Every record below should be retyped exactly, and no picture should appear in the copy.

[Data supplied — start]

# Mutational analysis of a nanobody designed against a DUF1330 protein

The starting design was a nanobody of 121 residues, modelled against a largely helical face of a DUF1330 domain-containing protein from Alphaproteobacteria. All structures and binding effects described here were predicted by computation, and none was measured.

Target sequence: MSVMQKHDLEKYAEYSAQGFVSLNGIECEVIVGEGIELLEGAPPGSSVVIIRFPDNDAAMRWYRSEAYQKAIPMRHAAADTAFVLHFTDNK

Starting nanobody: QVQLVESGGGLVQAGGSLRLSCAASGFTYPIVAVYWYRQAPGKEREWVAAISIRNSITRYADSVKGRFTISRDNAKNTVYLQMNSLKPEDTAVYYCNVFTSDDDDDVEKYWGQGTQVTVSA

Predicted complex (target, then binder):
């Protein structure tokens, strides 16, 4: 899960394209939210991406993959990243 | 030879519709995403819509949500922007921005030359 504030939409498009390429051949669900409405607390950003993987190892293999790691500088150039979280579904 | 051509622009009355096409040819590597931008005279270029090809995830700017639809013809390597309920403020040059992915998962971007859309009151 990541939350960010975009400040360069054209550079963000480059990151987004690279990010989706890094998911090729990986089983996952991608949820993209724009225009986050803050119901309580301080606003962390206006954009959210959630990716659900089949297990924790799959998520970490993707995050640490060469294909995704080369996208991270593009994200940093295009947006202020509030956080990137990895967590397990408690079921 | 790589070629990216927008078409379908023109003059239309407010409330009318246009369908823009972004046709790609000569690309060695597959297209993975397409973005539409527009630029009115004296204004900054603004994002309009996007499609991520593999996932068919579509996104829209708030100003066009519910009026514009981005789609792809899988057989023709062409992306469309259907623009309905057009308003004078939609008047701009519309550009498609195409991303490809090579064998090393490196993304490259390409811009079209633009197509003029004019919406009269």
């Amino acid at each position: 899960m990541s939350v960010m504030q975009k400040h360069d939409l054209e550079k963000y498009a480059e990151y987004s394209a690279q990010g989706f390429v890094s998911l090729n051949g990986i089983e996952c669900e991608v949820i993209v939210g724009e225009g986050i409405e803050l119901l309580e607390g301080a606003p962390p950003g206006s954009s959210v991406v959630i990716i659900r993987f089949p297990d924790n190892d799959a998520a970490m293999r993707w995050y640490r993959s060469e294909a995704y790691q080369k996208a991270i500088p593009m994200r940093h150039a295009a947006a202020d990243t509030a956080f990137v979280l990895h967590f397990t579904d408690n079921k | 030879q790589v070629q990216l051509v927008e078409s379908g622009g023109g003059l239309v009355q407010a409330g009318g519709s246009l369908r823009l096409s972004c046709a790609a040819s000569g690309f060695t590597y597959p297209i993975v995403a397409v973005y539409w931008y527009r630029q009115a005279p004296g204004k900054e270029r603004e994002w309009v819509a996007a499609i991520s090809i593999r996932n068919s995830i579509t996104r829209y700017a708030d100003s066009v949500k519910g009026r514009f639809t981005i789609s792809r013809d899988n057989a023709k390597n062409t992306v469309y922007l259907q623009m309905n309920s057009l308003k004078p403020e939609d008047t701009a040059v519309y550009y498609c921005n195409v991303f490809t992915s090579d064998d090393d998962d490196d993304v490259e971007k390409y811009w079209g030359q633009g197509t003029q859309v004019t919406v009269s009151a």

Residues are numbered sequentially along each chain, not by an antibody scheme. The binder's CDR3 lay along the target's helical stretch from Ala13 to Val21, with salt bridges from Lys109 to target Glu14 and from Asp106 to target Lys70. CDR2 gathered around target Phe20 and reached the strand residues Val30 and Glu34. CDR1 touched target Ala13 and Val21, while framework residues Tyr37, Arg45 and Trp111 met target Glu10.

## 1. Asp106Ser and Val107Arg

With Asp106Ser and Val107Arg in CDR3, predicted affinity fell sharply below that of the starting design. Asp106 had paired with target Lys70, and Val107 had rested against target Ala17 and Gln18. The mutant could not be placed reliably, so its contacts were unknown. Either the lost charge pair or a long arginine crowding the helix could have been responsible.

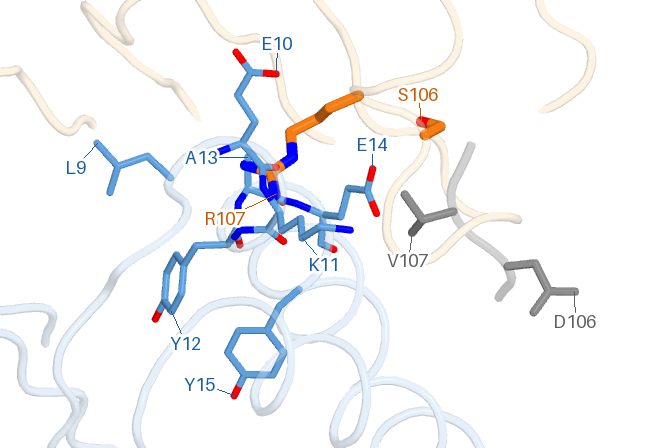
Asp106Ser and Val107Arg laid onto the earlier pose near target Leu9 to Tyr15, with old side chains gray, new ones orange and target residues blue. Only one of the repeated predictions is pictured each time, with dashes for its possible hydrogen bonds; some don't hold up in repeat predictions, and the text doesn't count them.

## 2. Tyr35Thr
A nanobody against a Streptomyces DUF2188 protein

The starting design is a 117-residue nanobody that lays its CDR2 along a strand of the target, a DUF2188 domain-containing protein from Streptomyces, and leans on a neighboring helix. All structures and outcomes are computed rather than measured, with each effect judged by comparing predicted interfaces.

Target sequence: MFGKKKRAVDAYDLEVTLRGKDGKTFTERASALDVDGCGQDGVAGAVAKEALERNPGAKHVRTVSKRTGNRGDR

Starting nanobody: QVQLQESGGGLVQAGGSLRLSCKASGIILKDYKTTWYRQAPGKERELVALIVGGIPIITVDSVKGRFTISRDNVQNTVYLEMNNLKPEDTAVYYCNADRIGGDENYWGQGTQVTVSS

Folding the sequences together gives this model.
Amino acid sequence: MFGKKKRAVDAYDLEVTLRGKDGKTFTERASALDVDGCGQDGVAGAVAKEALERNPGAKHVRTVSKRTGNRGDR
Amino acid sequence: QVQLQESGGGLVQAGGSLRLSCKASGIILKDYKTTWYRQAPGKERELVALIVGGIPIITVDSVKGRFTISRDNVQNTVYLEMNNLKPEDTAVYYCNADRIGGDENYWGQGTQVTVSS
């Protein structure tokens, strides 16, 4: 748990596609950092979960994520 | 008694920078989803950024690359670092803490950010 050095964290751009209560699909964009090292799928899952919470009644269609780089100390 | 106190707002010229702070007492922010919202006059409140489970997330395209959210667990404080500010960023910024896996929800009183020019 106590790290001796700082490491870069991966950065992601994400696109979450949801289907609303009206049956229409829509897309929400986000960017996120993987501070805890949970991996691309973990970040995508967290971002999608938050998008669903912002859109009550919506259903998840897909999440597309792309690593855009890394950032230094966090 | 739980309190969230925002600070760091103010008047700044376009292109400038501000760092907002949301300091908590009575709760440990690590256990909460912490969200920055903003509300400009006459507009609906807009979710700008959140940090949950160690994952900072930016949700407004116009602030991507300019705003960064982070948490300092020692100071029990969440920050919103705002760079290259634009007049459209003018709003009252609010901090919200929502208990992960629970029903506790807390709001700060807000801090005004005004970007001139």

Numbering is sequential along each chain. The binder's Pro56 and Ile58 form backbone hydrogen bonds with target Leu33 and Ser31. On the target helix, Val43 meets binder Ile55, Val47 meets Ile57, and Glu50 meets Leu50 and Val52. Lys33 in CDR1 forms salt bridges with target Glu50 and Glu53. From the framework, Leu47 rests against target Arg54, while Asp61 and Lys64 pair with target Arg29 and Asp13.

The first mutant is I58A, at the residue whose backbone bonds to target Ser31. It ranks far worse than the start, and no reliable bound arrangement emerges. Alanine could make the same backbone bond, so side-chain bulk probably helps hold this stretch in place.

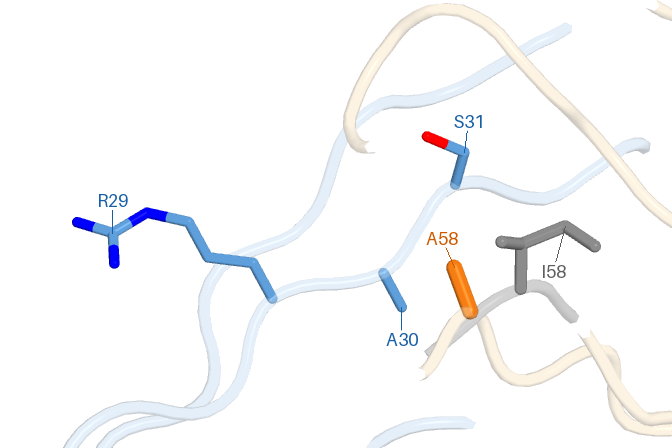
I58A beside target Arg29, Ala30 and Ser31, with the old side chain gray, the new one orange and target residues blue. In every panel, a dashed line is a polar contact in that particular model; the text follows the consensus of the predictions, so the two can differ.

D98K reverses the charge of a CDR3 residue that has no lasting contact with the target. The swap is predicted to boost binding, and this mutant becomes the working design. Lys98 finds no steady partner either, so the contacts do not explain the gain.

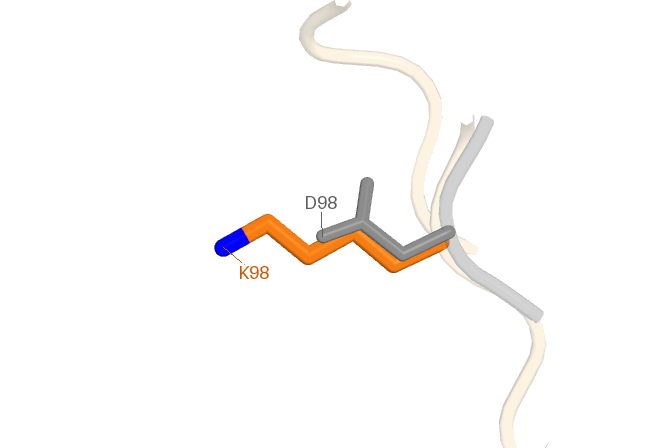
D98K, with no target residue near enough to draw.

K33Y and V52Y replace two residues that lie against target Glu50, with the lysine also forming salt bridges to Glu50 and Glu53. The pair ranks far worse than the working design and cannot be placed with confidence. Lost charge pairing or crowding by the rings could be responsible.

[Data supplied — finish]

:: Response box ::
# Mutational analysis of a nanobody designed against a DUF1330 protein

The starting design was a nanobody of 121 residues, modelled against a largely helical face of a DUF1330 domain-containing protein from Alphaproteobacteria. All structures and binding effects described here were predicted by computation, and none was measured.

Target sequence: MSVMQKHDLEKYAEYSAQGFVSLNGIECEVIVGEGIELLEGAPPGSSVVIIRFPDNDAAMRWYRSEAYQKAIPMRHAAADTAFVLHFTDNK

Starting nanobody: QVQLVESGGGLVQAGGSLRLSCAASGFTYPIVAVYWYRQAPGKEREWVAAISIRNSITRYADSVKGRFTISRDNAKNTVYLQMNSLKPEDTAVYYCNVFTSDDDDDVEKYWGQGTQVTVSA

Predicted complex (target, then binder):
């Protein structure tokens, strides 16, 4: 899960394209939210991406993959990243 | 030879519709995403819509949500922007921005030359 504030939409498009390429051949669900409405607390950003993987190892293999790691500088150039979280579904 | 051509622009009355096409040819590597931008005279270029090809995830700017639809013809390597309920403020040059992915998962971007859309009151 990541939350960010975009400040360069054209550079963000480059990151987004690279990010989706890094998911090729990986089983996952991608949820993209724009225009986050803050119901309580301080606003962390206006954009959210959630990716659900089949297990924790799959998520970490993707995050640490060469294909995704080369996208991270593009994200940093295009947006202020509030956080990137990895967590397990408690079921 | 790589070629990216927008078409379908023109003059239309407010409330009318246009369908823009972004046709790609000569690309060695597959297209993975397409973005539409527009630029009115004296204004900054603004994002309009996007499609991520593999996932068919579509996104829209708030100003066009519910009026514009981005789609792809899988057989023709062409992306469309259907623009309905057009308003004078939609008047701009519309550009498609195409991303490809090579064998090393490196993304490259390409811009079209633009197509003029004019919406009269």
């Amino acid at each position: 899960m990541s939350v960010m504030q975009k400040h360069d939409l054209e550079k963000y498009a480059e990151y987004s394209a690279q990010g989706f390429v890094s998911l090729n051949g990986i089983e996952c669900e991608v949820i993209v939210g724009e225009g986050i409405e803050l119901l309580e607390g301080a606003p962390p950003g206006s954009s959210v991406v959630i990716i659900r993987f089949p297990d924790n190892d799959a998520a970490m293999r993707w995050y640490r993959s060469e294909a995704y790691q080369k996208a991270i500088p593009m994200r940093h150039a295009a947006a202020d990243t509030a956080f990137v979280l990895h967590f397990t579904d408690n079921k | 030879q790589v070629q990216l051509v927008e078409s379908g622009g023109g003059l239309v009355q407010a409330g009318g519709s246009l369908r823009l096409s972004c046709a790609a040819s000569g690309f060695t590597y597959p297209i993975v995403a397409v973005y539409w931008y527009r630029q009115a005279p004296g204004k900054e270029r603004e994002w309009v819509a996007a499609i991520s090809i593999r996932n068919s995830i579509t996104r829209y700017a708030d100003s066009v949500k519910g009026r514009f639809t981005i789609s792809r013809d899988n057989a023709k390597n062409t992306v469309y922007l259907q623009m309905n309920s057009l308003k004078p403020e939609d008047t701009a040059v519309y550009y498609c921005n195409v991303f490809t992915s090579d064998d090393d998962d490196d993304v490259e971007k390409y811009w079209g030359q633009g197509t003029q859309v004019t919406v009269s009151a």

Residues are numbered sequentially along each chain, not by an antibody scheme. The binder's CDR3 lay along the target's helical stretch from Ala13 to Val21, with salt bridges from Lys109 to target Glu14 and from Asp106 to target Lys70. CDR2 gathered around target Phe20 and reached the strand residues Val30 and Glu34. CDR1 touched target Ala13 and Val21, while framework residues Tyr37, Arg45 and Trp111 met target Glu10.

## 1. Asp106Ser and Val107Arg

With Asp106Ser and Val107Arg in CDR3, predicted affinity fell sharply below that of the starting design. Asp106 had paired with target Lys70, and Val107 had rested against target Ala17 and Gln18. The mutant could not be placed reliably, so its contacts were unknown. Either the lost charge pair or a long arginine crowding the helix could have been responsible.

Asp106Ser and Val107Arg laid onto the earlier pose near target Leu9 to Tyr15, with old side chains gray, new ones orange and target residues blue. Only one of the repeated predictions is pictured each time, with dashes for its possible hydrogen bonds; some don't hold up in repeat predictions, and the text doesn't count them.

## 2. Tyr35Thr
A nanobody against a Streptomyces DUF2188 protein

The starting design is a 117-residue nanobody that lays its CDR2 along a strand of the target, a DUF2188 domain-containing protein from Streptomyces, and leans on a neighboring helix. All structures and outcomes are computed rather than measured, with each effect judged by comparing predicted interfaces.

Target sequence: MFGKKKRAVDAYDLEVTLRGKDGKTFTERASALDVDGCGQDGVAGAVAKEALERNPGAKHVRTVSKRTGNRGDR

Starting nanobody: QVQLQESGGGLVQAGGSLRLSCKASGIILKDYKTTWYRQAPGKERELVALIVGGIPIITVDSVKGRFTISRDNVQNTVYLEMNNLKPEDTAVYYCNADRIGGDENYWGQGTQVTVSS

Folding the sequences together gives this model.
Amino acid sequence: MFGKKKRAVDAYDLEVTLRGKDGKTFTERASALDVDGCGQDGVAGAVAKEALERNPGAKHVRTVSKRTGNRGDR
Amino acid sequence: QVQLQESGGGLVQAGGSLRLSCKASGIILKDYKTTWYRQAPGKERELVALIVGGIPIITVDSVKGRFTISRDNVQNTVYLEMNNLKPEDTAVYYCNADRIGGDENYWGQGTQVTVSS
């Protein structure tokens, strides 16, 4: 748990596609950092979960994520 | 008694920078989803950024690359670092803490950010 050095964290751009209560699909964009090292799928899952919470009644269609780089100390 | 106190707002010229702070007492922010919202006059409140489970997330395209959210667990404080500010960023910024896996929800009183020019 106590790290001796700082490491870069991966950065992601994400696109979450949801289907609303009206049956229409829509897309929400986000960017996120993987501070805890949970991996691309973990970040995508967290971002999608938050998008669903912002859109009550919506259903998840897909999440597309792309690593855009890394950032230094966090 | 739980309190969230925002600070760091103010008047700044376009292109400038501000760092907002949301300091908590009575709760440990690590256990909460912490969200920055903003509300400009006459507009609906807009979710700008959140940090949950160690994952900072930016949700407004116009602030991507300019705003960064982070948490300092020692100071029990969440920050919103705002760079290259634009007049459209003018709003009252609010901090919200929502208990992960629970029903506790807390709001700060807000801090005004005004970007001139």

Numbering is sequential along each chain. The binder's Pro56 and Ile58 form backbone hydrogen bonds with target Leu33 and Ser31. On the target helix, Val43 meets binder Ile55, Val47 meets Ile57, and Glu50 meets Leu50 and Val52. Lys33 in CDR1 forms salt bridges with target Glu50 and Glu53. From the framework, Leu47 rests against target Arg54, while Asp61 and Lys64 pair with target Arg29 and Asp13.

The first mutant is I58A, at the residue whose backbone bonds to target Ser31. It ranks far worse than the start, and no reliable bound arrangement emerges. Alanine could make the same backbone bond, so side-chain bulk probably helps hold this stretch in place.

I58A beside target Arg29, Ala30 and Ser31, with the old side chain gray, the new one orange and target residues blue. In every panel, a dashed line is a polar contact in that particular model; the text follows the consensus of the predictions, so the two can differ.

D98K reverses the charge of a CDR3 residue that has no lasting contact with the target. The swap is predicted to boost binding, and this mutant becomes the working design. Lys98 finds no steady partner either, so the contacts do not explain the gain.

D98K, with no target residue near enough to draw.

K33Y and V52Y replace two residues that lie against target Glu50, with the lysine also forming salt bridges to Glu50 and Glu53. The pair ranks far worse than the working design and cannot be placed with confidence. Lost charge pairing or crowding by the rings could be responsible.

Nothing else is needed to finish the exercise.